One of those packages in particular makes working with TeX much easier. It was created by Leslie Lamport in the 1980s and is thus “Lamport’s TeX package,” or “LaTeX” for short.
Another major macro package for Tex is ConTeXt, created by PRAGMA-ADE:
“If these programs were created so long ago,” you may be asking, “aren’t they hopelessly out of date?” Well, no. Donald Knuth “froze” further development on TeX itself, but people are constantly creating new and better packages for it, and the number of users is huge. As one wit put it, “TeX is a well-kept secret known only to millions.” There’s a large grain of truth in that comment.

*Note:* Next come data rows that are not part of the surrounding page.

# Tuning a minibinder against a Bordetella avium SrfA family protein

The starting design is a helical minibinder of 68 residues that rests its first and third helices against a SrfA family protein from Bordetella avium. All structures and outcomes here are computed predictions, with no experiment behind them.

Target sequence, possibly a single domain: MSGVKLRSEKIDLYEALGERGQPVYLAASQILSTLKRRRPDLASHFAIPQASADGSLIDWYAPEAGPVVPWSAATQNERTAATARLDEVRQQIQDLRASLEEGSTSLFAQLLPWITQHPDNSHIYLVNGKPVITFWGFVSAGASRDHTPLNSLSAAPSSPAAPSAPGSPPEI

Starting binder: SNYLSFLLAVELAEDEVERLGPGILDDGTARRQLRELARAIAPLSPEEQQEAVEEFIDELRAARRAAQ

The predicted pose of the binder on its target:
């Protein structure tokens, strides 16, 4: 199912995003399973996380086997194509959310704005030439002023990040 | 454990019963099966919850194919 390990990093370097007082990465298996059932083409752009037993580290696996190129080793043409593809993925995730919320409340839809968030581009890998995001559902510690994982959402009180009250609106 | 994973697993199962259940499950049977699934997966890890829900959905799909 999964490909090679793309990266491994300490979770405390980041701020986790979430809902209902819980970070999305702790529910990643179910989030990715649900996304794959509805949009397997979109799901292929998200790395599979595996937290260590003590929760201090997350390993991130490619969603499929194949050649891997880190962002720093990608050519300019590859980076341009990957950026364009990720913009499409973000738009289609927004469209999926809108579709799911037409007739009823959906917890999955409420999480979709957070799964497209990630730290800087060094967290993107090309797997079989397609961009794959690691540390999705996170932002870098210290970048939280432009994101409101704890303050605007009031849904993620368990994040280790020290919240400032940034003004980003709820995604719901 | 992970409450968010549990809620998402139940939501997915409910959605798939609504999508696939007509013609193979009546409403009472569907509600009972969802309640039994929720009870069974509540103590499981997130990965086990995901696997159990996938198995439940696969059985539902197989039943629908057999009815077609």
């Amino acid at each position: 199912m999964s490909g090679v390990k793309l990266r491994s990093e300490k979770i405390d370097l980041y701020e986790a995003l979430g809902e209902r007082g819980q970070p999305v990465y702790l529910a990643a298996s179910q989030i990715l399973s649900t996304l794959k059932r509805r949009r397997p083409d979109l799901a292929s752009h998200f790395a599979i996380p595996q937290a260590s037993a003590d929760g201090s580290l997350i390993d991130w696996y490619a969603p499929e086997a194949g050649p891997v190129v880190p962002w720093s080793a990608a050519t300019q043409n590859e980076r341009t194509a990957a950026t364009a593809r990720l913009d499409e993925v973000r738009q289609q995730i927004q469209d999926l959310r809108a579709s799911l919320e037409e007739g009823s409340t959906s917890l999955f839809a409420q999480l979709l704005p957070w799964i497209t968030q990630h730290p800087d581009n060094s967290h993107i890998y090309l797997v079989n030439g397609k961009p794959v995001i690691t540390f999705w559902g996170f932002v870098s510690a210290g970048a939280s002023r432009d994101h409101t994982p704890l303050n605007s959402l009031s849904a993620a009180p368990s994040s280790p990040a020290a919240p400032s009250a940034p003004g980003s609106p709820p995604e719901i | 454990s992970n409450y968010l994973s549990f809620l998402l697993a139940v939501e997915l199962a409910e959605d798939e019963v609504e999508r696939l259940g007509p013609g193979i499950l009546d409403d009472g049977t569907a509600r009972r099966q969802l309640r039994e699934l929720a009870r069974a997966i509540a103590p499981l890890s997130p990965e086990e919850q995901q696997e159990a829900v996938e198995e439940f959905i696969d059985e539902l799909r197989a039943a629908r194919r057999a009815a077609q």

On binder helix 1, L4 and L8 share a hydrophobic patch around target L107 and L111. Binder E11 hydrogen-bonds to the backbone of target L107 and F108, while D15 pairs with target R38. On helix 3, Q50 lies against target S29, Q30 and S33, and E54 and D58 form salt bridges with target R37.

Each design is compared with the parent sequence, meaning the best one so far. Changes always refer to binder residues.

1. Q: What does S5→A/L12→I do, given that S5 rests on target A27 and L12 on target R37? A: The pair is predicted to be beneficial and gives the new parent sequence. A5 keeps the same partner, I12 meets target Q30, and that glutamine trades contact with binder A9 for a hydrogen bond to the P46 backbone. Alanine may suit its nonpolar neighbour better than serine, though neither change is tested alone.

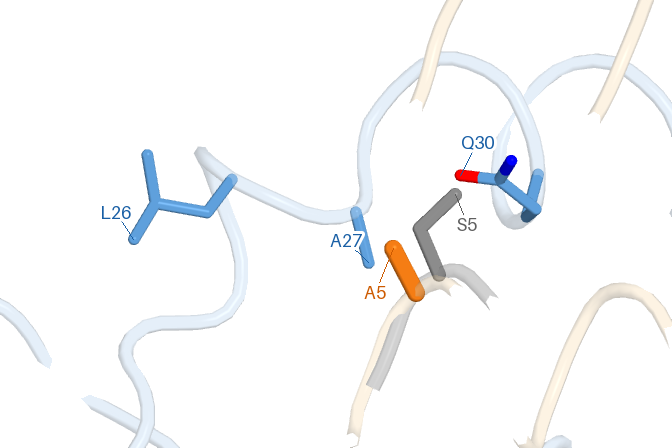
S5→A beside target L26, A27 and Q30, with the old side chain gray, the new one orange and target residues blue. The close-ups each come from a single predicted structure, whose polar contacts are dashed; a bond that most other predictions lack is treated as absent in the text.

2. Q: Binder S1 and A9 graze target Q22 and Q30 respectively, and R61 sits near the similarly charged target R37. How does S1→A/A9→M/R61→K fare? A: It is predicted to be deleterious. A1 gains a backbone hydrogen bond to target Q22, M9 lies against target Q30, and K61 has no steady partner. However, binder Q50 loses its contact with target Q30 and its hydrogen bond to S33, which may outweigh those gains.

Why are these programs so popular? Well, for one thing, they’re almost all free. They’re extremely stable (TeX itself is as bug-free as it’s possible for a program to be.) They’re open source and have a human-readable, nonproprietary file format. They’re well supported, with a large, helpful user base and tons of documentation. And they create world-class typography, with such features as hanging punctuation, margin kerning, automatic footnotes and ligatures, full-paragraph justification (InDesign uses the TeX justification engine), and extremely good hyphenation and page-breaking ability. They also work on PC, Macintosh, Unix, and almost any other platform you can name, with identical results on any system. You’ll find some sample documents here:
http://www.tug.org/texshowcase/
http://www.tsengbooks.com/pages/2/index.htm
Why are these programs so unpopular? Because they’re code-driven, batch-processing programs, much like the Penta typesetting system I used back in the 1980s. That means they are *not* interactive WYSIWYG programs like QuarkXPress or InDesign, but you certainly can see the result of your work as you go along, based on the text and codes you’re working with. Actually, working in LaTex is very much like working in the Reveal Codes window in WordPerfect; it’s a way of taking control of what’s going on in your documents. And more control almost always means less ease-of-use.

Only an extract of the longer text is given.